DATA FOR ANALYSIS:
^^^^^^^^^^^^^^^^

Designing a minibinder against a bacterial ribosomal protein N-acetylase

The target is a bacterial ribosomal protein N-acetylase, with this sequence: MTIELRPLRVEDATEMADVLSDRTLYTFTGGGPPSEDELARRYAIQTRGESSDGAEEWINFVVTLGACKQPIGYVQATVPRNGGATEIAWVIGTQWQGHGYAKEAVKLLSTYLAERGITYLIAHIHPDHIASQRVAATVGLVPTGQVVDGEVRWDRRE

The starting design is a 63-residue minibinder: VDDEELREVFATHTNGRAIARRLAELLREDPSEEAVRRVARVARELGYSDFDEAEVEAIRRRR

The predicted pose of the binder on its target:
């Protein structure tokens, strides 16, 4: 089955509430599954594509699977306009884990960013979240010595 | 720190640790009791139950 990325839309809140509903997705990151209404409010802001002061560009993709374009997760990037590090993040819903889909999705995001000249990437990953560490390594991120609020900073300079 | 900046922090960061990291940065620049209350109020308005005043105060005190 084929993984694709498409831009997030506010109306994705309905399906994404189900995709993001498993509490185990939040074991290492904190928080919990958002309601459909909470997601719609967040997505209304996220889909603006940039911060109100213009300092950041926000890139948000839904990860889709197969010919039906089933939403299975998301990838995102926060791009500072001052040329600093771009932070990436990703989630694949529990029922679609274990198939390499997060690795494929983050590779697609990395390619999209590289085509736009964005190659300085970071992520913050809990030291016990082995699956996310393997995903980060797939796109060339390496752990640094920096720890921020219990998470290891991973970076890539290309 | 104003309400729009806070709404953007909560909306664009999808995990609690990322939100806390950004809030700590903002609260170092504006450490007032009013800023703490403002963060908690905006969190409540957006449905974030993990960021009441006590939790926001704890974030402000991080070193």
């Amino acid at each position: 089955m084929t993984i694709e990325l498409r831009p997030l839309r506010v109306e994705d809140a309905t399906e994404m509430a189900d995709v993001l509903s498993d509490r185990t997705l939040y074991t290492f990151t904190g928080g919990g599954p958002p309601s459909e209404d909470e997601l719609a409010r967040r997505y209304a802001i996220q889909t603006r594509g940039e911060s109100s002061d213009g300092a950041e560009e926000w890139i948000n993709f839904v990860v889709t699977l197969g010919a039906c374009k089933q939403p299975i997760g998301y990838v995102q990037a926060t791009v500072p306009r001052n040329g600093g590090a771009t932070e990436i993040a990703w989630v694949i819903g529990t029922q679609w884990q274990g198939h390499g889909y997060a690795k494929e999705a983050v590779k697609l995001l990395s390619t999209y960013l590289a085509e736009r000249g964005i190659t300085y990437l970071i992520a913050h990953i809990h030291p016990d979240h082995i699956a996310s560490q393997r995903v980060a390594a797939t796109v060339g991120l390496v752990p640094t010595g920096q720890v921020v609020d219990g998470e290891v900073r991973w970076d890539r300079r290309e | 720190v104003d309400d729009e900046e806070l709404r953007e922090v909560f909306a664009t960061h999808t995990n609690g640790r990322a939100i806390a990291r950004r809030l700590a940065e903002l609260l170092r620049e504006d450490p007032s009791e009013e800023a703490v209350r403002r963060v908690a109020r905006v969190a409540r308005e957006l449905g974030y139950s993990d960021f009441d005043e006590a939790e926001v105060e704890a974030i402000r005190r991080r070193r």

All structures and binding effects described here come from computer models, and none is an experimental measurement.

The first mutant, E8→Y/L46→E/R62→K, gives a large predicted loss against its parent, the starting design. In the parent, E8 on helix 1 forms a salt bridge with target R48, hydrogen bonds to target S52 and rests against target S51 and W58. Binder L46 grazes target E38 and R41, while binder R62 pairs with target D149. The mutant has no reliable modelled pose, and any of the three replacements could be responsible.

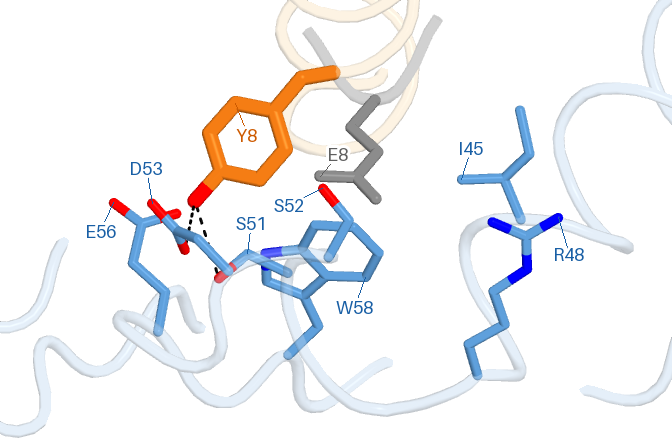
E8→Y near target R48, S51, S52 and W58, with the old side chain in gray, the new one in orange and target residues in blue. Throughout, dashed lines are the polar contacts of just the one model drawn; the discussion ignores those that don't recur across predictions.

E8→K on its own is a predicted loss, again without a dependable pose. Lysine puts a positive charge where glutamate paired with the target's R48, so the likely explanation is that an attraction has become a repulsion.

^^^^^^^^^^^^^^^^

INSTRUCTIONS FOR THE TASK:
Without any pictures, repeat the listing exactly.

TASK RESULT:
Designing a minibinder against a bacterial ribosomal protein N-acetylase

The target is a bacterial ribosomal protein N-acetylase, with this sequence: MTIELRPLRVEDATEMADVLSDRTLYTFTGGGPPSEDELARRYAIQTRGESSDGAEEWINFVVTLGACKQPIGYVQATVPRNGGATEIAWVIGTQWQGHGYAKEAVKLLSTYLAERGITYLIAHIHPDHIASQRVAATVGLVPTGQVVDGEVRWDRRE

The starting design is a 63-residue minibinder: VDDEELREVFATHTNGRAIARRLAELLREDPSEEAVRRVARVARELGYSDFDEAEVEAIRRRR

The predicted pose of the binder on its target:
């Protein structure tokens, strides 16, 4: 089955509430599954594509699977306009884990960013979240010595 | 720190640790009791139950 990325839309809140509903997705990151209404409010802001002061560009993709374009997760990037590090993040819903889909999705995001000249990437990953560490390594991120609020900073300079 | 900046922090960061990291940065620049209350109020308005005043105060005190 084929993984694709498409831009997030506010109306994705309905399906994404189900995709993001498993509490185990939040074991290492904190928080919990958002309601459909909470997601719609967040997505209304996220889909603006940039911060109100213009300092950041926000890139948000839904990860889709197969010919039906089933939403299975998301990838995102926060791009500072001052040329600093771009932070990436990703989630694949529990029922679609274990198939390499997060690795494929983050590779697609990395390619999209590289085509736009964005190659300085970071992520913050809990030291016990082995699956996310393997995903980060797939796109060339390496752990640094920096720890921020219990998470290891991973970076890539290309 | 104003309400729009806070709404953007909560909306664009999808995990609690990322939100806390950004809030700590903002609260170092504006450490007032009013800023703490403002963060908690905006969190409540957006449905974030993990960021009441006590939790926001704890974030402000991080070193």
């Amino acid at each position: 089955m084929t993984i694709e990325l498409r831009p997030l839309r506010v109306e994705d809140a309905t399906e994404m509430a189900d995709v993001l509903s498993d509490r185990t997705l939040y074991t290492f990151t904190g928080g919990g599954p958002p309601s459909e209404d909470e997601l719609a409010r967040r997505y209304a802001i996220q889909t603006r594509g940039e911060s109100s002061d213009g300092a950041e560009e926000w890139i948000n993709f839904v990860v889709t699977l197969g010919a039906c374009k089933q939403p299975i997760g998301y990838v995102q990037a926060t791009v500072p306009r001052n040329g600093g590090a771009t932070e990436i993040a990703w989630v694949i819903g529990t029922q679609w884990q274990g198939h390499g889909y997060a690795k494929e999705a983050v590779k697609l995001l990395s390619t999209y960013l590289a085509e736009r000249g964005i190659t300085y990437l970071i992520a913050h990953i809990h030291p016990d979240h082995i699956a996310s560490q393997r995903v980060a390594a797939t796109v060339g991120l390496v752990p640094t010595g920096q720890v921020v609020d219990g998470e290891v900073r991973w970076d890539r300079r290309e | 720190v104003d309400d729009e900046e806070l709404r953007e922090v909560f909306a664009t960061h999808t995990n609690g640790r990322a939100i806390a990291r950004r809030l700590a940065e903002l609260l170092r620049e504006d450490p007032s009791e009013e800023a703490v209350r403002r963060v908690a109020r905006v969190a409540r308005e957006l449905g974030y139950s993990d960021f009441d005043e006590a939790e926001v105060e704890a974030i402000r005190r991080r070193r």

All structures and binding effects described here come from computer models, and none is an experimental measurement.

The first mutant, E8→Y/L46→E/R62→K, gives a large predicted loss against its parent, the starting design. In the parent, E8 on helix 1 forms a salt bridge with target R48, hydrogen bonds to target S52 and rests against target S51 and W58. Binder L46 grazes target E38 and R41, while binder R62 pairs with target D149. The mutant has no reliable modelled pose, and any of the three replacements could be responsible.

E8→Y near target R48, S51, S52 and W58, with the old side chain in gray, the new one in orange and target residues in blue. Throughout, dashed lines are the polar contacts of just the one model drawn; the discussion ignores those that don't recur across predictions.

E8→K on its own is a predicted loss, again without a dependable pose. Lysine puts a positive charge where glutamate paired with the target's R48, so the likely explanation is that an attraction has become a repulsion.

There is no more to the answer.